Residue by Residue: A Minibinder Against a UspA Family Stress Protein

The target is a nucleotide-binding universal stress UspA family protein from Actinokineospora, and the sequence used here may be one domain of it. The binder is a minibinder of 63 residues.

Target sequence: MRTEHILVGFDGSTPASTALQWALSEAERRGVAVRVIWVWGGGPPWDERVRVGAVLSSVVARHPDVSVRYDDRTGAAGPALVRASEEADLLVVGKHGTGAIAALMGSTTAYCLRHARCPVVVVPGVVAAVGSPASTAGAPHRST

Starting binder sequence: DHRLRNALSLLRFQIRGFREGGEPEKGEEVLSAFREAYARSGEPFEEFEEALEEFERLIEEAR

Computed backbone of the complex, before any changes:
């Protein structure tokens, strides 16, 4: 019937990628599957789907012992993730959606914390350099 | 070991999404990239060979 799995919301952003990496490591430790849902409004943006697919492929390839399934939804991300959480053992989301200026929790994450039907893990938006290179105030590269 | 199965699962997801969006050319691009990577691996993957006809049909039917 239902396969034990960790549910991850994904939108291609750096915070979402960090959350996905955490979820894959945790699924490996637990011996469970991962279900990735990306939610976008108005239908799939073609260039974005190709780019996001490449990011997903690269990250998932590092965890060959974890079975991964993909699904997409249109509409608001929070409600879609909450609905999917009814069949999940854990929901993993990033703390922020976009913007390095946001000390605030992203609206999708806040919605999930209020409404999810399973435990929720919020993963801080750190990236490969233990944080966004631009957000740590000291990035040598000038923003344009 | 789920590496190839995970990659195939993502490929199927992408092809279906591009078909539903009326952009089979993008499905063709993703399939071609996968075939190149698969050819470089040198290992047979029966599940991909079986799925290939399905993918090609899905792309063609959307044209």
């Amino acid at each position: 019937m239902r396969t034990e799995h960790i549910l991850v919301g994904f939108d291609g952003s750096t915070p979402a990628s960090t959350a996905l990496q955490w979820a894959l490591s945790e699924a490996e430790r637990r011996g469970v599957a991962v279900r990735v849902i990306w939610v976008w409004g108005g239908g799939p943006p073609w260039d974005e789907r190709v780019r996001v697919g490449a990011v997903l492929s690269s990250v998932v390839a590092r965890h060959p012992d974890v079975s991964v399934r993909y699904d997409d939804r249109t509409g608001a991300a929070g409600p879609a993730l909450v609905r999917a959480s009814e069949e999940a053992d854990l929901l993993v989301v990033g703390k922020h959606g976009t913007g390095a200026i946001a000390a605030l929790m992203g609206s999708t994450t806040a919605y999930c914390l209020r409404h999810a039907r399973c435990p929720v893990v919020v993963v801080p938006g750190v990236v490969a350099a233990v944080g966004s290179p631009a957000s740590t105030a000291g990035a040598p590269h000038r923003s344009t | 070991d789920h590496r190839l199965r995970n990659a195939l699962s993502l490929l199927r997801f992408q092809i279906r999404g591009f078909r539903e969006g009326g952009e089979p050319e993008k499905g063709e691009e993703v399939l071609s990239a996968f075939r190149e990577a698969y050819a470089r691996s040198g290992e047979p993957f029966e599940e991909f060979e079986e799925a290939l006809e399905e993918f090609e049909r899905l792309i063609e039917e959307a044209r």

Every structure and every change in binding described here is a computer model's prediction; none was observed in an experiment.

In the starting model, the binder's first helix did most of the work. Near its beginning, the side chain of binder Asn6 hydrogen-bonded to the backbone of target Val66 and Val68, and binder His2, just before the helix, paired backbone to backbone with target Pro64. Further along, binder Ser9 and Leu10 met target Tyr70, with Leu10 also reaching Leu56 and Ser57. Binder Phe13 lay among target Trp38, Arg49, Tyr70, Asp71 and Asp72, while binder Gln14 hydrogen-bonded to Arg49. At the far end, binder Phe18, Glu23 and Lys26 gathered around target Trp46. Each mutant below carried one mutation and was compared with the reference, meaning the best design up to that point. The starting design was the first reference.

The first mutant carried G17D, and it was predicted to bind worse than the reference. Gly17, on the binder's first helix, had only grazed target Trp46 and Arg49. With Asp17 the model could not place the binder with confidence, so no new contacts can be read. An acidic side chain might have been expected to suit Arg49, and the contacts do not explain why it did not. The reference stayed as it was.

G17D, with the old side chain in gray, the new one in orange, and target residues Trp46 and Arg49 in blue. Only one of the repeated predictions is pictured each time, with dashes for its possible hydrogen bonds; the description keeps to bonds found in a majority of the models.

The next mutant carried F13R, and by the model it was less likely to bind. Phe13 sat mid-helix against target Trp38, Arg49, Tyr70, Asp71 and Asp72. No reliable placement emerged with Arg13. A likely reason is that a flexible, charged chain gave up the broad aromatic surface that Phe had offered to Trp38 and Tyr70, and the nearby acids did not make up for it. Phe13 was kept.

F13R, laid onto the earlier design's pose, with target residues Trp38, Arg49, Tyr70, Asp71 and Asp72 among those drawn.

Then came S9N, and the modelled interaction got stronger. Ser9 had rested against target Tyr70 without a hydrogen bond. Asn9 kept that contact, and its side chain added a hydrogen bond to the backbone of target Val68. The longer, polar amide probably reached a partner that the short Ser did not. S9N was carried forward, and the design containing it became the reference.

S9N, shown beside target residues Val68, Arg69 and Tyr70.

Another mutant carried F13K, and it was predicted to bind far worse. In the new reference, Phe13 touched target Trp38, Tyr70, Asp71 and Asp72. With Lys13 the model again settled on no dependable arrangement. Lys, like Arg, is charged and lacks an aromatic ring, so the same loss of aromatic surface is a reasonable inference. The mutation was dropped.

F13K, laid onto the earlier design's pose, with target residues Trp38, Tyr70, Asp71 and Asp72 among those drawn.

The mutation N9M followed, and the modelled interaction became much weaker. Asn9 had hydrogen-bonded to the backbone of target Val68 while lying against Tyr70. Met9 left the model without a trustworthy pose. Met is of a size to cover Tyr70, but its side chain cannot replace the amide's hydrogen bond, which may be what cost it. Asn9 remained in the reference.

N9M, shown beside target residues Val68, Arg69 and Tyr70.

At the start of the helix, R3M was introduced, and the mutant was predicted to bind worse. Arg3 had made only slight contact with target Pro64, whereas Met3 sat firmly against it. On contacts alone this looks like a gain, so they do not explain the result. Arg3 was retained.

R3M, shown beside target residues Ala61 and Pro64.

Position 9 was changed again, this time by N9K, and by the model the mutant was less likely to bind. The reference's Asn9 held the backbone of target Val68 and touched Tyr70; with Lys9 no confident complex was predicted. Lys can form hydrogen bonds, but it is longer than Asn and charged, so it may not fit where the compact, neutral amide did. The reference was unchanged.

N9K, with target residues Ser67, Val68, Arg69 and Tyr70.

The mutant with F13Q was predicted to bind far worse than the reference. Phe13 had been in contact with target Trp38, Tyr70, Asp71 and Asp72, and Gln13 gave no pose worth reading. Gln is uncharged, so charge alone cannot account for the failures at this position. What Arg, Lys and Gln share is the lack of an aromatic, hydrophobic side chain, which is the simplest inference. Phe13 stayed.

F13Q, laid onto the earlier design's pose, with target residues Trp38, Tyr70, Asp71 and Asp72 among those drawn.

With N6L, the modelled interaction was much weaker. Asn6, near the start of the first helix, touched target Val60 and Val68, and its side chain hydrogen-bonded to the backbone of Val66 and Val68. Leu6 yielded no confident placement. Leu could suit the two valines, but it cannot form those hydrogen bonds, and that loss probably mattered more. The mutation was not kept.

**What you will do**
Please transcribe exactly the lines above from the line that has "S9N, shown beside" up to and including the line that has "Another mutant carried"; no other line belongs in the answer.

**Output of the task**
S9N, shown beside target residues Val68, Arg69 and Tyr70.

Another mutant carried F13K, and it was predicted to bind far worse. In the new reference, Phe13 touched target Trp38, Tyr70, Asp71 and Asp72. With Lys13 the model again settled on no dependable arrangement. Lys, like Arg, is charged and lacks an aromatic ring, so the same loss of aromatic surface is a reasonable inference. The mutation was dropped.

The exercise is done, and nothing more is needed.